What to do
From the material below, reproduce exactly the stretch of lines that begins with the line holding "At the start, binder" and ends with the line holding "Binder F28, in", skipping the pictures.

Supplied records Start Marker

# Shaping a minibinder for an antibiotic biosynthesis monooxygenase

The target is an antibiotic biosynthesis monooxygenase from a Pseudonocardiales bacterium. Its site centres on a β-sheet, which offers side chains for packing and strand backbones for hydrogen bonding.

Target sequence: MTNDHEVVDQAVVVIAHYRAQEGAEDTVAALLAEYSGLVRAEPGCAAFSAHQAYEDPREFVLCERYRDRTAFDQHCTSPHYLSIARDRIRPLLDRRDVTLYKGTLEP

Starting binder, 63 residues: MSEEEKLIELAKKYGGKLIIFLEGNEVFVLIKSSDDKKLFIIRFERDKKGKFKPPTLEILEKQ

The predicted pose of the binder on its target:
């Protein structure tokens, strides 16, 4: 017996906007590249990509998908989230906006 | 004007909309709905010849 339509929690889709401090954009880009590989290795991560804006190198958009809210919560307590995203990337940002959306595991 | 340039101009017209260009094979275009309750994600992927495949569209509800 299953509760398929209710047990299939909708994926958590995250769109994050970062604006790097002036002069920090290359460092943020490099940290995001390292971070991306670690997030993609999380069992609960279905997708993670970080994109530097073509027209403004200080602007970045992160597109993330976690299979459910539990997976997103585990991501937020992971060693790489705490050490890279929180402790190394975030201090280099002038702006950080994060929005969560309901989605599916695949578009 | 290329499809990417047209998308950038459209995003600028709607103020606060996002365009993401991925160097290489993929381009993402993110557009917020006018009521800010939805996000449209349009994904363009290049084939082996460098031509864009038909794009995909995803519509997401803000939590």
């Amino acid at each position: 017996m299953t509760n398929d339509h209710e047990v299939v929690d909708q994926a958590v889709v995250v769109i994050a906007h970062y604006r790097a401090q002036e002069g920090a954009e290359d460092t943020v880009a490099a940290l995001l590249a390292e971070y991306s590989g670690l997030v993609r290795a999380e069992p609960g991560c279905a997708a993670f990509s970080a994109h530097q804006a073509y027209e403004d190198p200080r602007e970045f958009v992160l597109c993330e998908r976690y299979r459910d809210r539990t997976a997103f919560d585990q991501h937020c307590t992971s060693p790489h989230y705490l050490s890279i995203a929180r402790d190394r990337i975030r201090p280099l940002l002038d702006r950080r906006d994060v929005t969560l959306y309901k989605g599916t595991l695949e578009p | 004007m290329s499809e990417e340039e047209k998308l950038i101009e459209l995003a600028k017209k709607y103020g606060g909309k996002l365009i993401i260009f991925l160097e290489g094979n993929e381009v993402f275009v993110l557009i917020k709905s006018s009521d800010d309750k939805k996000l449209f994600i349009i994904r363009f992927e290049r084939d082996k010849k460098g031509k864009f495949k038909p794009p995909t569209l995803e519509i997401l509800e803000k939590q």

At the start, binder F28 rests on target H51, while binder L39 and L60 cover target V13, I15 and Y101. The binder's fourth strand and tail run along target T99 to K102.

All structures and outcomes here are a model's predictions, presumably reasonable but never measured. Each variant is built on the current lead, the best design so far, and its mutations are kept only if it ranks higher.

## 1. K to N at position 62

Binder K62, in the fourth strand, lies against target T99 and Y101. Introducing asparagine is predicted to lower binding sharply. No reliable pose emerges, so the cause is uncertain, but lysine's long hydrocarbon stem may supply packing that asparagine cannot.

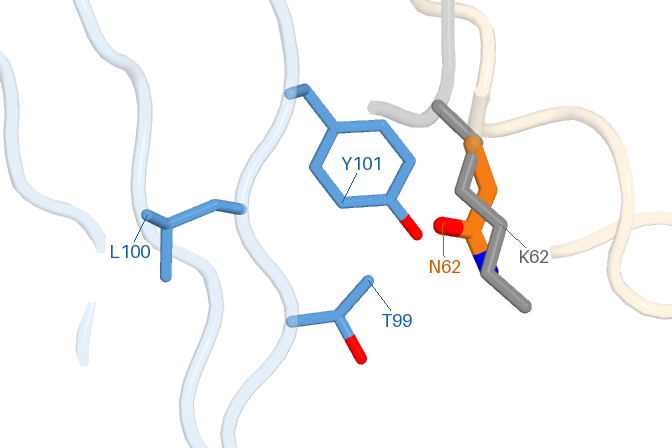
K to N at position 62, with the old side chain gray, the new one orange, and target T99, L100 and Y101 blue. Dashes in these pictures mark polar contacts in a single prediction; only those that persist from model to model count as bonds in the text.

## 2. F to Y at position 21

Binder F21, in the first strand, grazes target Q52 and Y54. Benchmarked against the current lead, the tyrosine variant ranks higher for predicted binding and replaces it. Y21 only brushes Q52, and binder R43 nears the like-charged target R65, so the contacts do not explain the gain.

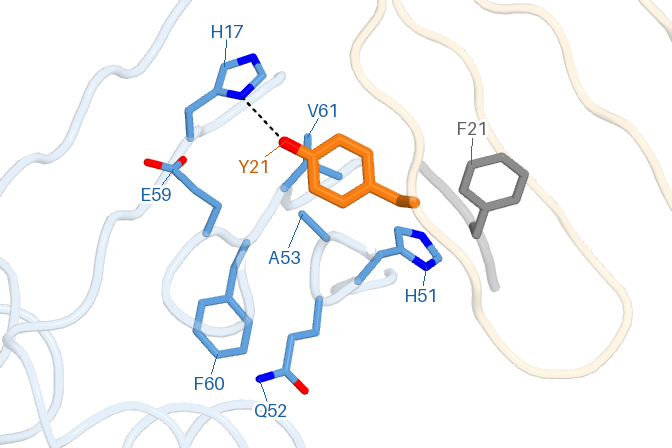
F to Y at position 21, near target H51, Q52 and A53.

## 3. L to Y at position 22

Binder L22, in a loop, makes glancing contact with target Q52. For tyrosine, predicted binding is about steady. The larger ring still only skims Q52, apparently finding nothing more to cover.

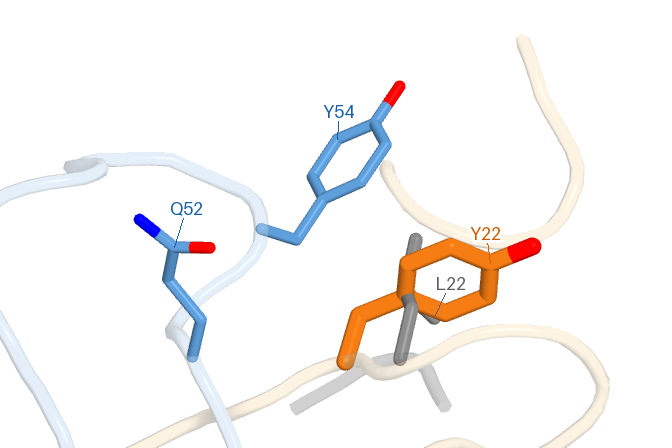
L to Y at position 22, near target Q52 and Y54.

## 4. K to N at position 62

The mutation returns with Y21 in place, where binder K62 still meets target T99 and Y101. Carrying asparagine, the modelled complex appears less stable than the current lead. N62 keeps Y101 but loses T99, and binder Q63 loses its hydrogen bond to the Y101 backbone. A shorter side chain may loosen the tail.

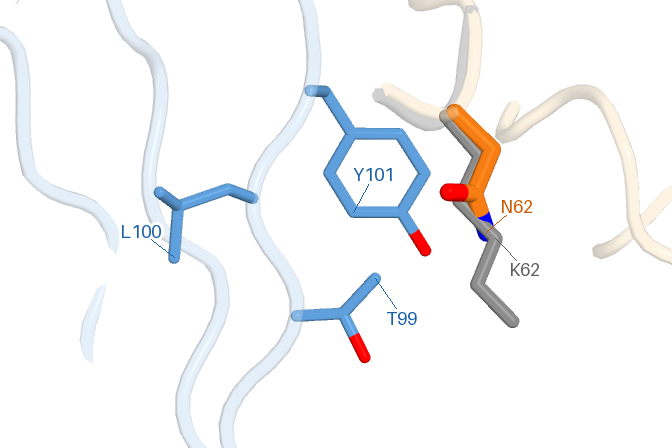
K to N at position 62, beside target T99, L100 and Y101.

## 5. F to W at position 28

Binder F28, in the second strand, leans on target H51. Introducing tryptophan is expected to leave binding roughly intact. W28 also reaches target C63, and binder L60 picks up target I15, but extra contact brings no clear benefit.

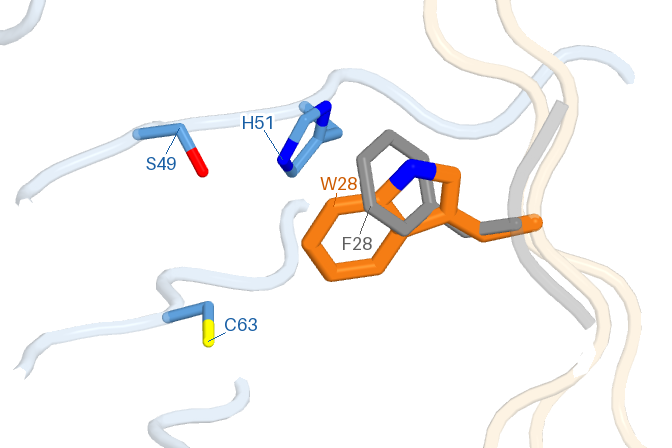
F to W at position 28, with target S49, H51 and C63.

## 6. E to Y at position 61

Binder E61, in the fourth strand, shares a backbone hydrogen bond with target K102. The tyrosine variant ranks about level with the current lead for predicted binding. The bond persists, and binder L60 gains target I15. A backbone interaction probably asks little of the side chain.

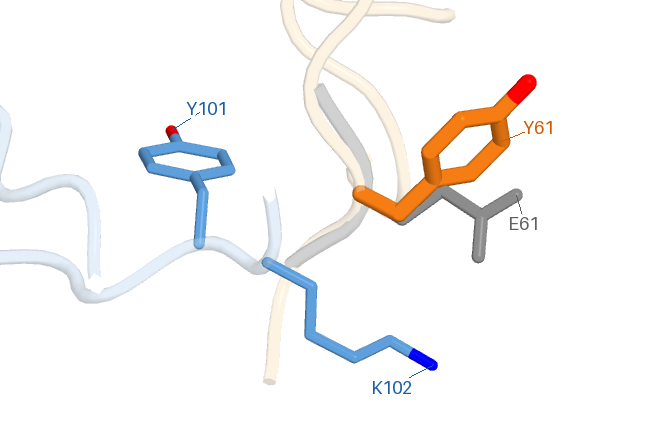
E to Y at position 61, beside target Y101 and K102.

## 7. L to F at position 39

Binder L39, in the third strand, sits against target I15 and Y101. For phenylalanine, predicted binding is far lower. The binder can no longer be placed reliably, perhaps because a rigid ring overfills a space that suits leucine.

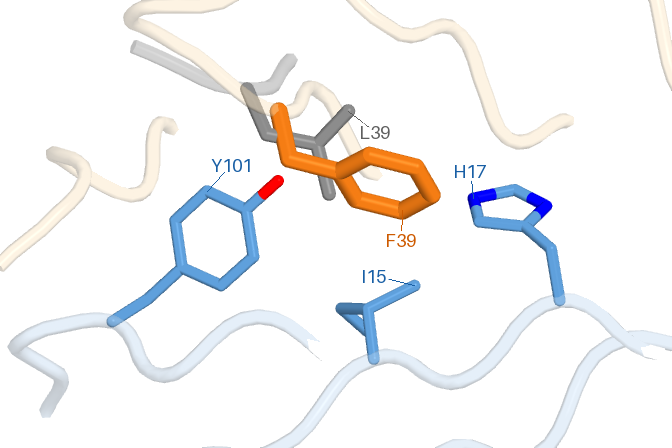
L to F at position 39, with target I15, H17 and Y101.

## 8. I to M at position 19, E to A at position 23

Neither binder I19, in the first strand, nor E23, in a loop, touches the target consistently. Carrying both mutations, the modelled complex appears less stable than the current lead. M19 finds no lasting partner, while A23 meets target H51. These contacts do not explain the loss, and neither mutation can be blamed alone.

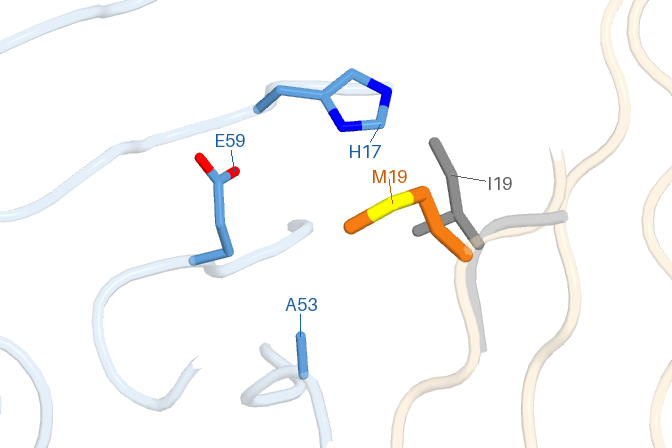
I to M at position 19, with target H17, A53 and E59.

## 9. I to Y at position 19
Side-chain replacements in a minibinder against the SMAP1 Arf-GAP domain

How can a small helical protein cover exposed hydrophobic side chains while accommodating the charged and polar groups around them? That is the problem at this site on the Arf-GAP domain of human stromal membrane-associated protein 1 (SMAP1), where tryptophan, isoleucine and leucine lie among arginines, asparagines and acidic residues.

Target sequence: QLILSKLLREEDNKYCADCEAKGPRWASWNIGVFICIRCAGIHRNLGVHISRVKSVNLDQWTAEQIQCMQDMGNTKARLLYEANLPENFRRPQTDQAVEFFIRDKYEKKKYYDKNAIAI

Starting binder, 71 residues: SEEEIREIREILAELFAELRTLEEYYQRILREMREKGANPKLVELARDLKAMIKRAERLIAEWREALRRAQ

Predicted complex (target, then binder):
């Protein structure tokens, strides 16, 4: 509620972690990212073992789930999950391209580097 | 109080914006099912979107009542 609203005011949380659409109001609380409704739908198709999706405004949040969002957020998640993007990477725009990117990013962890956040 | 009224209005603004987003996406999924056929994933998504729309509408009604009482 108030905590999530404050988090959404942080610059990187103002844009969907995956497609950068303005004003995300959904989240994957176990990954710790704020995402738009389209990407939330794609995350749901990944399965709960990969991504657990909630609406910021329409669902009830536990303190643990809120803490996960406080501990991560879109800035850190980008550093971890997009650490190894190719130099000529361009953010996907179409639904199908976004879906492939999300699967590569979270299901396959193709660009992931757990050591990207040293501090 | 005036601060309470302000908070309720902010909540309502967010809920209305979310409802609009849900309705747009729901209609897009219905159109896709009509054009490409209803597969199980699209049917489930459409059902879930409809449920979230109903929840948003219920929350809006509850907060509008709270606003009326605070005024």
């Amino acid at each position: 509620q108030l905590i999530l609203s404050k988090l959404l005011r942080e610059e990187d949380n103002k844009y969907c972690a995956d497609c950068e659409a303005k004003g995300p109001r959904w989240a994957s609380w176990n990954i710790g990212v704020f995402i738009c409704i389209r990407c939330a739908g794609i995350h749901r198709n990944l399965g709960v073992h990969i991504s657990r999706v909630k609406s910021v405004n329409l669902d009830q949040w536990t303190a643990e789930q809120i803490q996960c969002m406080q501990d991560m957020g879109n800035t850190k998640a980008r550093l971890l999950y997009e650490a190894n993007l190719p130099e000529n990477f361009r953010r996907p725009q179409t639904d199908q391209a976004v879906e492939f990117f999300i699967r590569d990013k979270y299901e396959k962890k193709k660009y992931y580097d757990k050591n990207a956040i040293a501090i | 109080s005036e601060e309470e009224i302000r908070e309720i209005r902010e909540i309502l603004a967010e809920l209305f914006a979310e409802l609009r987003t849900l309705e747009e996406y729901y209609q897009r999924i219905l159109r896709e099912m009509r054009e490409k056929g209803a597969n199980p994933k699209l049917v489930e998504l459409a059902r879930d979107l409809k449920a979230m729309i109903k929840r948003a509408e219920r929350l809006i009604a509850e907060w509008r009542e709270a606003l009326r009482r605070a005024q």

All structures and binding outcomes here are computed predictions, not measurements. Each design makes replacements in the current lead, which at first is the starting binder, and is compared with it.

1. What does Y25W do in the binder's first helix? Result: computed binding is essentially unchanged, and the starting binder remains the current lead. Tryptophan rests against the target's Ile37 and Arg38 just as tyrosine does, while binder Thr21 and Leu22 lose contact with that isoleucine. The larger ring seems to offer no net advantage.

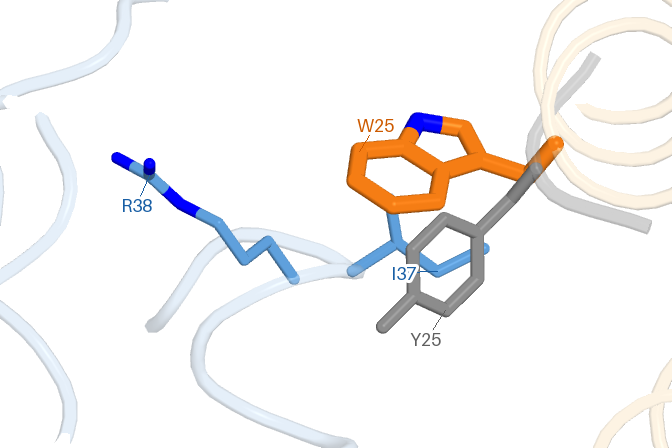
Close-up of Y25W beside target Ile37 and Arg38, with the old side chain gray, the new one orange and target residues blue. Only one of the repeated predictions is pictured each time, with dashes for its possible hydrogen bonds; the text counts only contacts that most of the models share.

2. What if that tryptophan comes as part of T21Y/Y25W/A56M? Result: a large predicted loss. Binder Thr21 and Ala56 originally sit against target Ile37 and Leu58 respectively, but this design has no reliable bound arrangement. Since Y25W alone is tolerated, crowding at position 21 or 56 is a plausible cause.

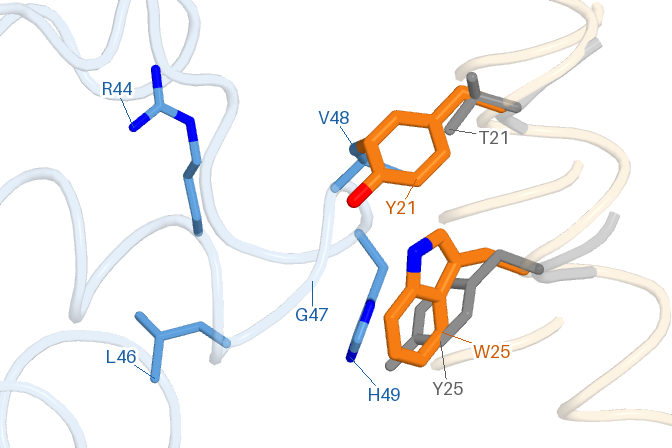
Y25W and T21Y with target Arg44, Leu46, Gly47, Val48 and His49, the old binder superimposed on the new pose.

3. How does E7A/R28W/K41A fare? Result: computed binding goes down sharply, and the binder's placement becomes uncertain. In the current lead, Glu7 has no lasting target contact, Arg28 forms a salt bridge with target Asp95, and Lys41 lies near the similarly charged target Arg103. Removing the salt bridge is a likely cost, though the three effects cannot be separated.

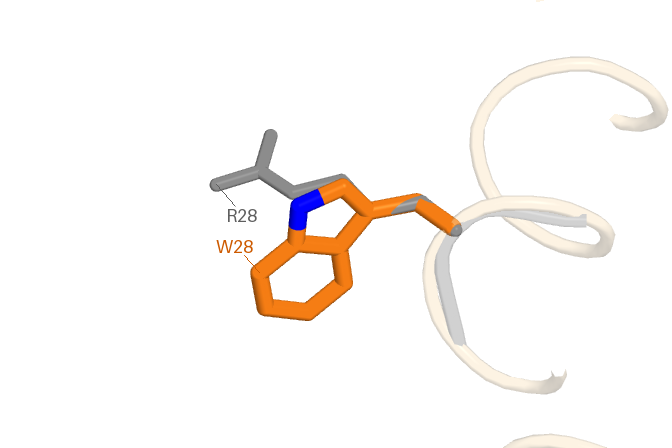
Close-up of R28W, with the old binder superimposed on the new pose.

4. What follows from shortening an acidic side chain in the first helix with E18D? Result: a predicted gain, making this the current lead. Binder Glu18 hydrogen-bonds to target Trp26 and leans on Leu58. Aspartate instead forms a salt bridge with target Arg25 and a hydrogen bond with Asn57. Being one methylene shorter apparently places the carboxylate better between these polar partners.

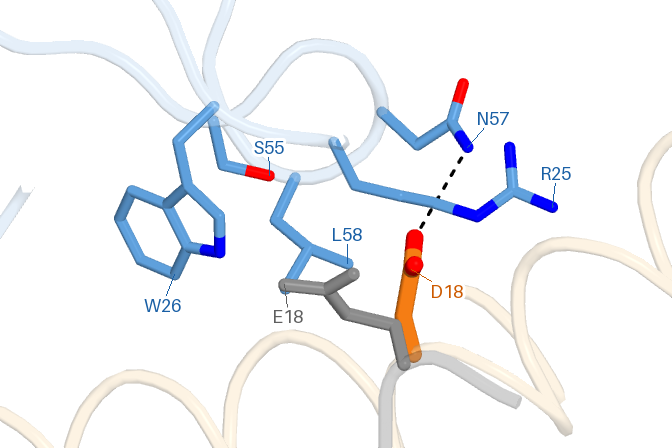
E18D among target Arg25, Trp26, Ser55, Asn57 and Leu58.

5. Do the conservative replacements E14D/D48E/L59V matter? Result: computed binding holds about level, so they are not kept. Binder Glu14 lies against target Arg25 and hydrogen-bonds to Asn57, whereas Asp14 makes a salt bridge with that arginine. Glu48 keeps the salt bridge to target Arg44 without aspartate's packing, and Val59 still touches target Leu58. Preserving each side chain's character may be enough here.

Supplied records End Marker

Response to the task
At the start, binder F28 rests on target H51, while binder L39 and L60 cover target V13, I15 and Y101. The binder's fourth strand and tail run along target T99 to K102.

All structures and outcomes here are a model's predictions, presumably reasonable but never measured. Each variant is built on the current lead, the best design so far, and its mutations are kept only if it ranks higher.

## 1. K to N at position 62

Binder K62, in the fourth strand, lies against target T99 and Y101. Introducing asparagine is predicted to lower binding sharply. No reliable pose emerges, so the cause is uncertain, but lysine's long hydrocarbon stem may supply packing that asparagine cannot.

K to N at position 62, with the old side chain gray, the new one orange, and target T99, L100 and Y101 blue. Dashes in these pictures mark polar contacts in a single prediction; only those that persist from model to model count as bonds in the text.

## 2. F to Y at position 21

Binder F21, in the first strand, grazes target Q52 and Y54. Benchmarked against the current lead, the tyrosine variant ranks higher for predicted binding and replaces it. Y21 only brushes Q52, and binder R43 nears the like-charged target R65, so the contacts do not explain the gain.

F to Y at position 21, near target H51, Q52 and A53.

## 3. L to Y at position 22

Binder L22, in a loop, makes glancing contact with target Q52. For tyrosine, predicted binding is about steady. The larger ring still only skims Q52, apparently finding nothing more to cover.

L to Y at position 22, near target Q52 and Y54.

## 4. K to N at position 62

The mutation returns with Y21 in place, where binder K62 still meets target T99 and Y101. Carrying asparagine, the modelled complex appears less stable than the current lead. N62 keeps Y101 but loses T99, and binder Q63 loses its hydrogen bond to the Y101 backbone. A shorter side chain may loosen the tail.

K to N at position 62, beside target T99, L100 and Y101.

## 5. F to W at position 28

Binder F28, in the second strand, leans on target H51. Introducing tryptophan is expected to leave binding roughly intact. W28 also reaches target C63, and binder L60 picks up target I15, but extra contact brings no clear benefit.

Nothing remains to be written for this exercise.